## Your goal:
Look for "replacements" in the material below and show each line that contains it.

## Data supplied:
= Beginning of Section =

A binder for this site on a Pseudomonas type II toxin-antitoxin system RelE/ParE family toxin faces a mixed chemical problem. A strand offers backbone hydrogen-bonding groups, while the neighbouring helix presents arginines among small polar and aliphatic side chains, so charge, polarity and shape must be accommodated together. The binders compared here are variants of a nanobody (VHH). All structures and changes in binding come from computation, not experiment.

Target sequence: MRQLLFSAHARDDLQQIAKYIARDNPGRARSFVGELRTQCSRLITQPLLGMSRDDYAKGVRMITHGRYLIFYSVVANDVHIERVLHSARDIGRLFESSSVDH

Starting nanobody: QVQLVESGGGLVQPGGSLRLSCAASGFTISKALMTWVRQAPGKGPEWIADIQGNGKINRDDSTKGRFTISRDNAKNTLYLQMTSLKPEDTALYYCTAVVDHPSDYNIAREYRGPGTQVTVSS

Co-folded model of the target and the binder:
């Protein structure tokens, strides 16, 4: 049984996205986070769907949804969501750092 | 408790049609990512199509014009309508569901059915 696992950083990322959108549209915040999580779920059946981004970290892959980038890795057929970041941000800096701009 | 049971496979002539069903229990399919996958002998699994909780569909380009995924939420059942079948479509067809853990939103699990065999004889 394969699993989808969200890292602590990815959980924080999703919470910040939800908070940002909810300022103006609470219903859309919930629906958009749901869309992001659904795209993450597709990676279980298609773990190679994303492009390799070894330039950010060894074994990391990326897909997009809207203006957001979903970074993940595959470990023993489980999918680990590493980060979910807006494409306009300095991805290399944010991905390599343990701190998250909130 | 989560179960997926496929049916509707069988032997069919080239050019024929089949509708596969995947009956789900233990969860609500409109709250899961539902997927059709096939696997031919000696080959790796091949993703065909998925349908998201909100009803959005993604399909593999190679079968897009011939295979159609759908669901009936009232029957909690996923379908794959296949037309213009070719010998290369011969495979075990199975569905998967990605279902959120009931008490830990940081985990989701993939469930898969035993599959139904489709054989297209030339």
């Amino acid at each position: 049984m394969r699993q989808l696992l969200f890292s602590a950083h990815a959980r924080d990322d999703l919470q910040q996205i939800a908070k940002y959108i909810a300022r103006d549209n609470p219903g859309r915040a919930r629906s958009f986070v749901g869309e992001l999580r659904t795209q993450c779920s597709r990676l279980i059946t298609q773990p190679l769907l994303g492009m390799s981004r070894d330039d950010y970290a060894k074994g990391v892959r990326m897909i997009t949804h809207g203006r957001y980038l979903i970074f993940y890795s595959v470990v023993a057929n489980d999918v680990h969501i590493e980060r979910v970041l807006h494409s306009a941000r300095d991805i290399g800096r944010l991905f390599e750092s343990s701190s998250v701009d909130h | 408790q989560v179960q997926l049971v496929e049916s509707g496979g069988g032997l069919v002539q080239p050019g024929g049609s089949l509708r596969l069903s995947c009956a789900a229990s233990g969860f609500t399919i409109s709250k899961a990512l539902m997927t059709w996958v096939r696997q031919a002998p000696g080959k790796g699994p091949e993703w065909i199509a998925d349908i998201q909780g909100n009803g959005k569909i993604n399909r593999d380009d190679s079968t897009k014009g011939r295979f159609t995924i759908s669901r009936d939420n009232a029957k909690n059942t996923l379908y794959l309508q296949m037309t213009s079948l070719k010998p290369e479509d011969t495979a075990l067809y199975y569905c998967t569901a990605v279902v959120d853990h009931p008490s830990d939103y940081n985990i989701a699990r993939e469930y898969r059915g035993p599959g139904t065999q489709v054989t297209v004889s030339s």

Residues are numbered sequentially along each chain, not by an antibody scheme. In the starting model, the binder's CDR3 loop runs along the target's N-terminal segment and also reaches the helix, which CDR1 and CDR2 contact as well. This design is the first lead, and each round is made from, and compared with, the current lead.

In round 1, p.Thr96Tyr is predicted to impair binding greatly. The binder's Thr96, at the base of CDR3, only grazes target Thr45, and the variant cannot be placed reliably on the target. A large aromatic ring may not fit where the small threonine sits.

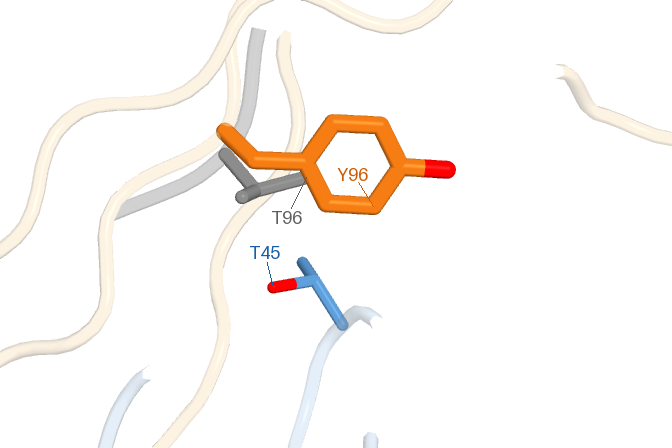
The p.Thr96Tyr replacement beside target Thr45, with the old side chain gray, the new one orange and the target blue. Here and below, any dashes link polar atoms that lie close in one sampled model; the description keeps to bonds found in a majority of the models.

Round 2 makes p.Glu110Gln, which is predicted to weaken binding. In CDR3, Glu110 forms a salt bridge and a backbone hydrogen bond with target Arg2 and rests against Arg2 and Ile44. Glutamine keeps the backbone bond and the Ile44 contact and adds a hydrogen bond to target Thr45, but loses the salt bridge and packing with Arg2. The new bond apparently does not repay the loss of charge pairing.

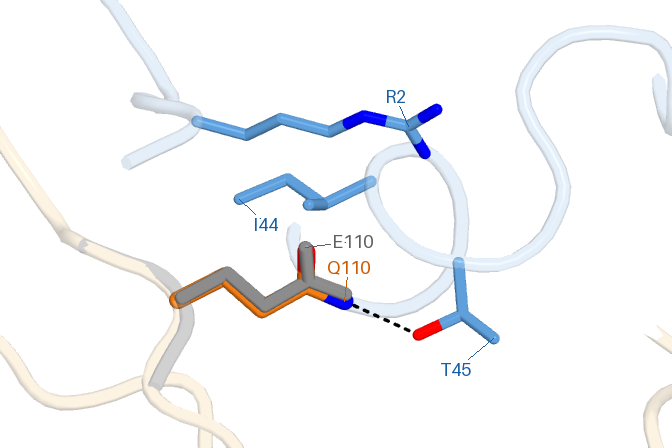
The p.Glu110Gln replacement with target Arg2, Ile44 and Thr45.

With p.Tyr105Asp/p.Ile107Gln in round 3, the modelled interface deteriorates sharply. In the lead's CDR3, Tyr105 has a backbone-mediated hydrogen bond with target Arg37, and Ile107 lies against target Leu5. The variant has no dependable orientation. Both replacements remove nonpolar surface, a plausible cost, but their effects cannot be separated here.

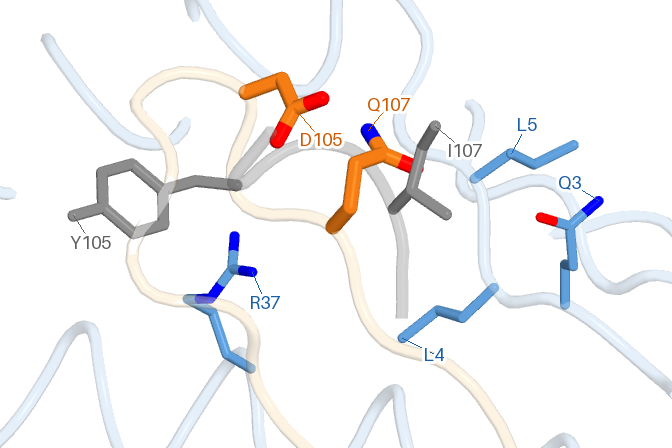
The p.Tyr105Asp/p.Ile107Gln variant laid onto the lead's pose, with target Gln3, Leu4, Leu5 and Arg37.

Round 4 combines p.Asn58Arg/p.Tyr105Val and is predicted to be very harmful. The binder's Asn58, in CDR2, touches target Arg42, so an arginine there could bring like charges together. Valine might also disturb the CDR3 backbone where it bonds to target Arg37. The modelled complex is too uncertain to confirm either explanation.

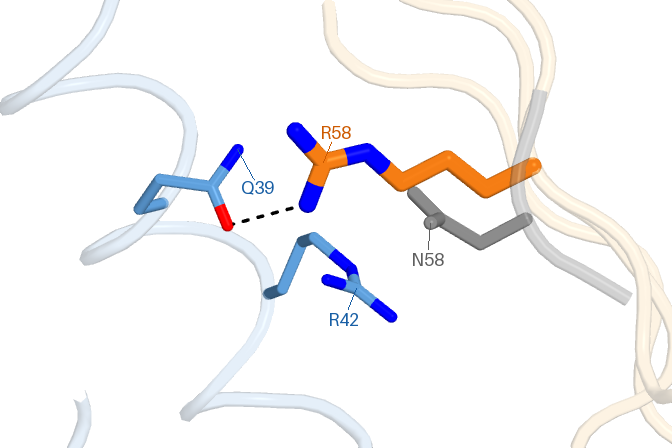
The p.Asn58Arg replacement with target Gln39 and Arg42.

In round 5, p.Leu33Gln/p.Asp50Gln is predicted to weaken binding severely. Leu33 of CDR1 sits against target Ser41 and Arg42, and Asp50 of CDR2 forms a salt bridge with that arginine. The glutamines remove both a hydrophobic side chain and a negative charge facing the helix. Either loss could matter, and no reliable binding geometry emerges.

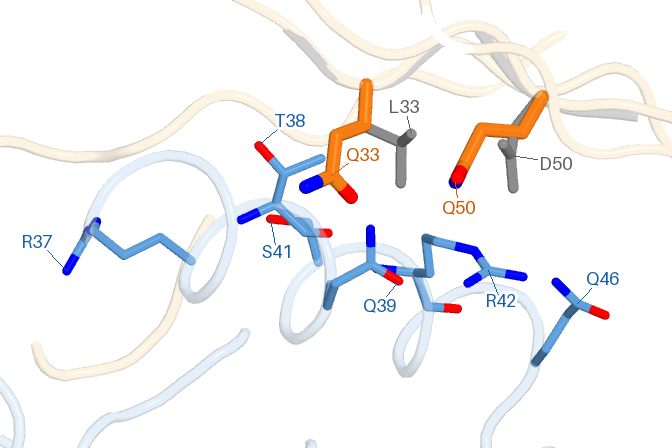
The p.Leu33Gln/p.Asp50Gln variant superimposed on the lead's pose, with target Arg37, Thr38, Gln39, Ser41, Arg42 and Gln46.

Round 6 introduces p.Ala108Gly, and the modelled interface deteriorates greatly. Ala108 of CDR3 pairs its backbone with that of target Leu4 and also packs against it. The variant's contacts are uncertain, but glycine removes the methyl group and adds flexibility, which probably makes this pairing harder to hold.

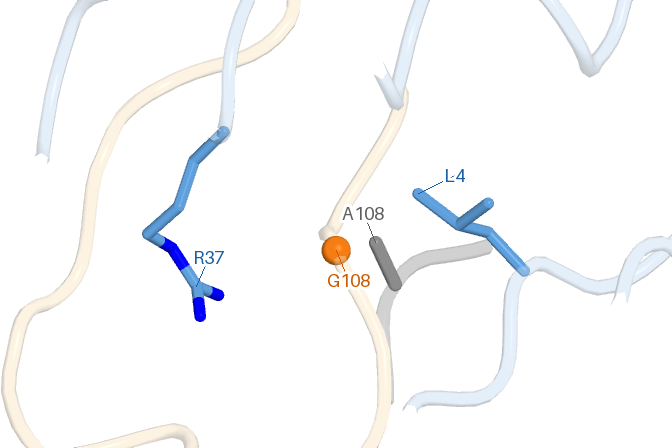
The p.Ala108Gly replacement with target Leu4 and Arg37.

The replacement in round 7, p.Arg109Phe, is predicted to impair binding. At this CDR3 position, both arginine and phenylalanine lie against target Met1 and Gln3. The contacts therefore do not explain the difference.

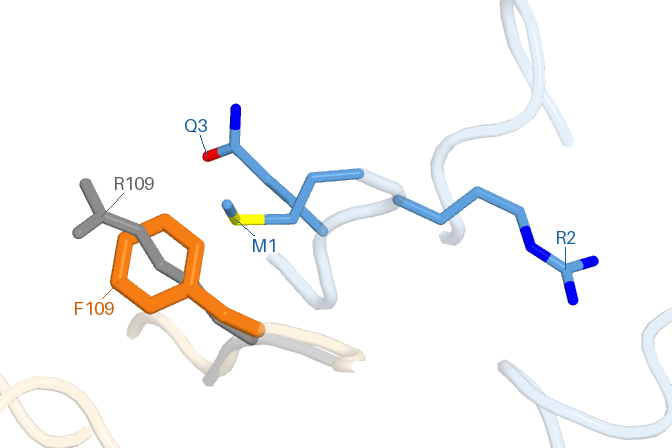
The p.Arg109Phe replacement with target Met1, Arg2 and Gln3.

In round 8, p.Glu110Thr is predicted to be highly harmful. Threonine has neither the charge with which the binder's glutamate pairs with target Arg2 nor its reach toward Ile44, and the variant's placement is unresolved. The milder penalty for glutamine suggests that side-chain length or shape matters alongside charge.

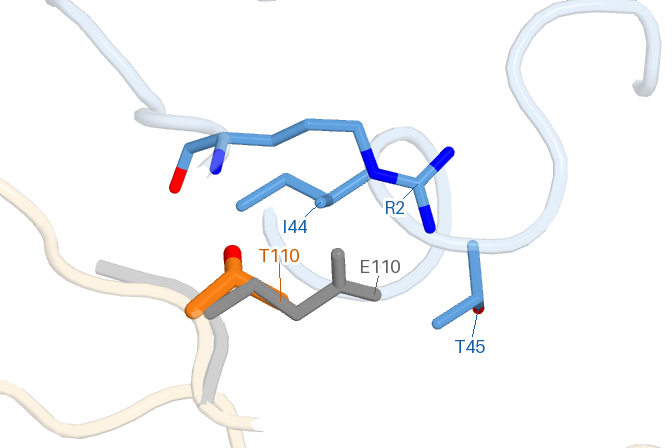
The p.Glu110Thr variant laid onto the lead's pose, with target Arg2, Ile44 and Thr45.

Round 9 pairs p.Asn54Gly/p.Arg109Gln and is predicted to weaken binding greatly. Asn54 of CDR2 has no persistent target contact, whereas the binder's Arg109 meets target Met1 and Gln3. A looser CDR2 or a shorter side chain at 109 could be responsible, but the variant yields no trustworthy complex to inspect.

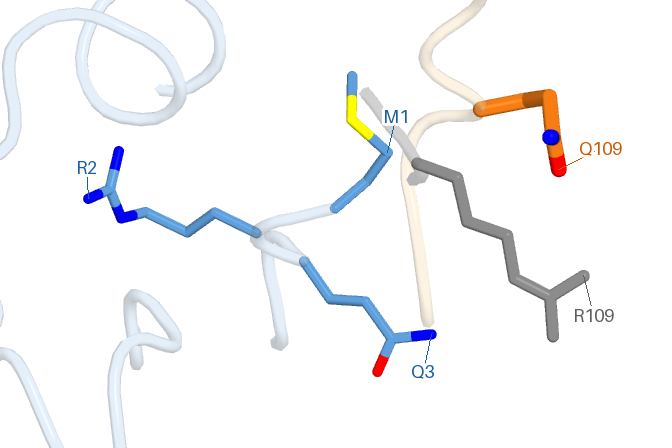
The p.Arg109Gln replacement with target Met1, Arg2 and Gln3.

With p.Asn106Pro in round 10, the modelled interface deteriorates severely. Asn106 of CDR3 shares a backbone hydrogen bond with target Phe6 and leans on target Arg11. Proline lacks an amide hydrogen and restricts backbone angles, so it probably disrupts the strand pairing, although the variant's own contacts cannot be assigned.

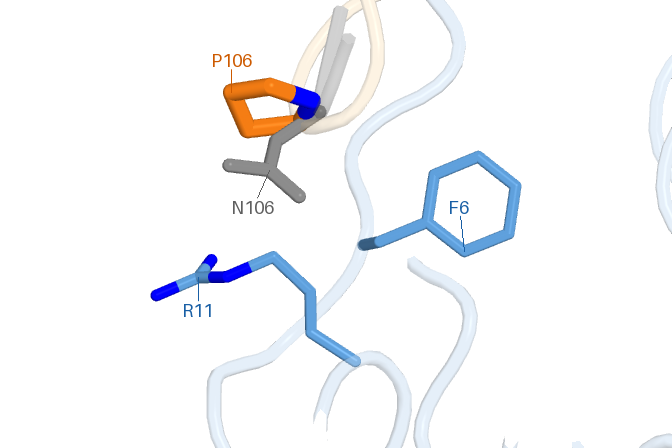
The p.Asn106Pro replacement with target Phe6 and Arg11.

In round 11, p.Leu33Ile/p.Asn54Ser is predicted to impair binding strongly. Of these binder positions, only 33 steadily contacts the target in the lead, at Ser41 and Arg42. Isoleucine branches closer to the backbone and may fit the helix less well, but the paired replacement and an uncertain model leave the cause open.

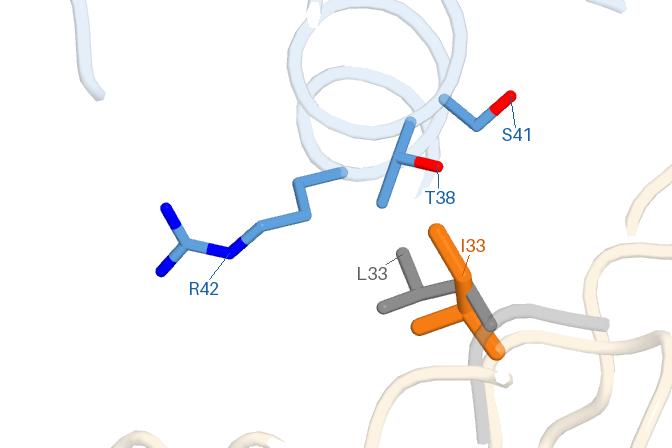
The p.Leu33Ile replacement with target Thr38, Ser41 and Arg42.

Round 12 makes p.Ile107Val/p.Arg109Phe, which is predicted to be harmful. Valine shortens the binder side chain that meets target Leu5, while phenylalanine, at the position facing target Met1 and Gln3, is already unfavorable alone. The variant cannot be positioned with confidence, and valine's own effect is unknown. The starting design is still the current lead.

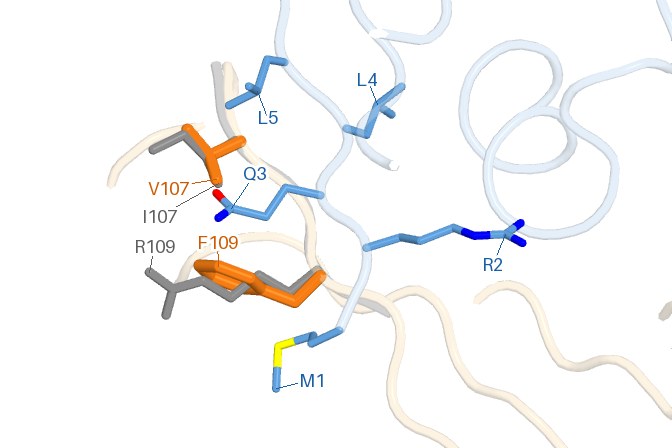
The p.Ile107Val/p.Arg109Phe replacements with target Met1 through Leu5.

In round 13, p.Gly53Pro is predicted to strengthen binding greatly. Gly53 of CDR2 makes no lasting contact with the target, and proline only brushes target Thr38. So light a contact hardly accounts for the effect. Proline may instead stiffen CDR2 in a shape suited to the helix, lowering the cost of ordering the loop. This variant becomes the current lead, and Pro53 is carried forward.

= End of Section =
= Beginning of Section =

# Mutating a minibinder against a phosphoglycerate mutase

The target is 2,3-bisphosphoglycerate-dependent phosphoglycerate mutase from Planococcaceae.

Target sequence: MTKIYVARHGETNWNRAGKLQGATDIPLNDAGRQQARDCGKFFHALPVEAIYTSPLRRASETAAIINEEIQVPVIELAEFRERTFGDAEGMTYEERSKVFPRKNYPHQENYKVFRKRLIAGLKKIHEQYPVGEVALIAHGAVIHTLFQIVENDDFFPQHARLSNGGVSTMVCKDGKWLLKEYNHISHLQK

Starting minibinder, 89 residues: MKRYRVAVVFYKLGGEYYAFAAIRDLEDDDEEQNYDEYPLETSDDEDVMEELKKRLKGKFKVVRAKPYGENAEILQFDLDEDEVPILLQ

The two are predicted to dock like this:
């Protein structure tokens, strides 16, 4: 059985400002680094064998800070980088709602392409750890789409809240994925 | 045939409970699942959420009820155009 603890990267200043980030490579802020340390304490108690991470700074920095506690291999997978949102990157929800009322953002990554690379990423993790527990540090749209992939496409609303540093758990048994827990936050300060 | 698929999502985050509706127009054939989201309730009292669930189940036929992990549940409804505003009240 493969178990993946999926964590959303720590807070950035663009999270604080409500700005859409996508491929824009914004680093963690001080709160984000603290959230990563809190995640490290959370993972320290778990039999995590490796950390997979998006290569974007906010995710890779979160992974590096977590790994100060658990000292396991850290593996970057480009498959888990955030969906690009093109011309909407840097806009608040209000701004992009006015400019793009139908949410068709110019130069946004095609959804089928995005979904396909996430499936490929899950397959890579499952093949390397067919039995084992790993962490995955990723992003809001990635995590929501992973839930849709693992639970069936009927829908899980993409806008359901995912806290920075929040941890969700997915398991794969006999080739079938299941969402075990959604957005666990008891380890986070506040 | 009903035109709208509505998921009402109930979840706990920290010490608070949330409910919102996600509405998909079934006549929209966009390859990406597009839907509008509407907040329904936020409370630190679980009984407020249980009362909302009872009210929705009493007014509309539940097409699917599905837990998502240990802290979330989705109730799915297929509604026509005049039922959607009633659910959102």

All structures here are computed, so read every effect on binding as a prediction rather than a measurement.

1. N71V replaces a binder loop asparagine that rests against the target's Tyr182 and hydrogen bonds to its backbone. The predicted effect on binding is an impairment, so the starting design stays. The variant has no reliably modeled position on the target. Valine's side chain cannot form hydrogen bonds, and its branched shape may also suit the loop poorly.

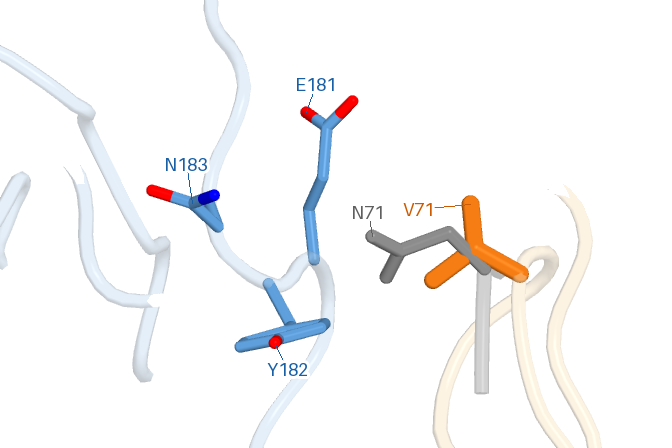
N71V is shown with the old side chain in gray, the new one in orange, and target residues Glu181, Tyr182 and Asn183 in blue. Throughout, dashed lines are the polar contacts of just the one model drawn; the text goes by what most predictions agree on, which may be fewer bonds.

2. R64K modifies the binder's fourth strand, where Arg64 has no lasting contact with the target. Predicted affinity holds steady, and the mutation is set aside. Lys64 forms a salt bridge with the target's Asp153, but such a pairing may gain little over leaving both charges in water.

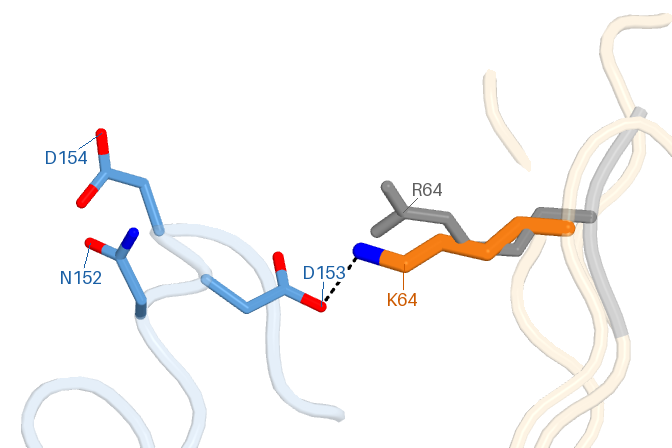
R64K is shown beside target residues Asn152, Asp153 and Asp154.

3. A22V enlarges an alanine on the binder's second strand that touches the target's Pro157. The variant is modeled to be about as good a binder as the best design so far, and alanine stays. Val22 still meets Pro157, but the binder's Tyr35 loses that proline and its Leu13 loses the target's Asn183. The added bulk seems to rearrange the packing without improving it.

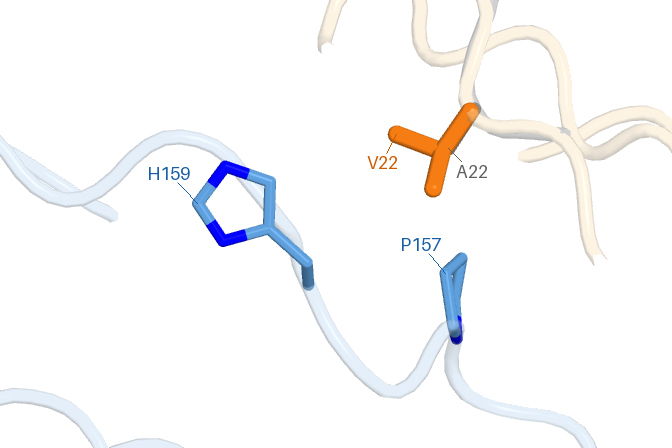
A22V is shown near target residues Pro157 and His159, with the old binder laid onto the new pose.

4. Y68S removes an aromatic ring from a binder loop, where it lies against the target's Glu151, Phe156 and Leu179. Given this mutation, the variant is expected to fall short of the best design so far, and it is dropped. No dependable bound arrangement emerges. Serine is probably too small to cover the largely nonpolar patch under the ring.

= End of Section =

## Response area:
With p.Tyr105Asp/p.Ile107Gln in round 3, the modelled interface deteriorates sharply. In the lead's CDR3, Tyr105 has a backbone-mediated hydrogen bond with target Arg37, and Ile107 lies against target Leu5. The variant has no dependable orientation. Both replacements remove nonpolar surface, a plausible cost, but their effects cannot be separated here.
The p.Ile107Val/p.Arg109Phe replacements with target Met1 through Leu5.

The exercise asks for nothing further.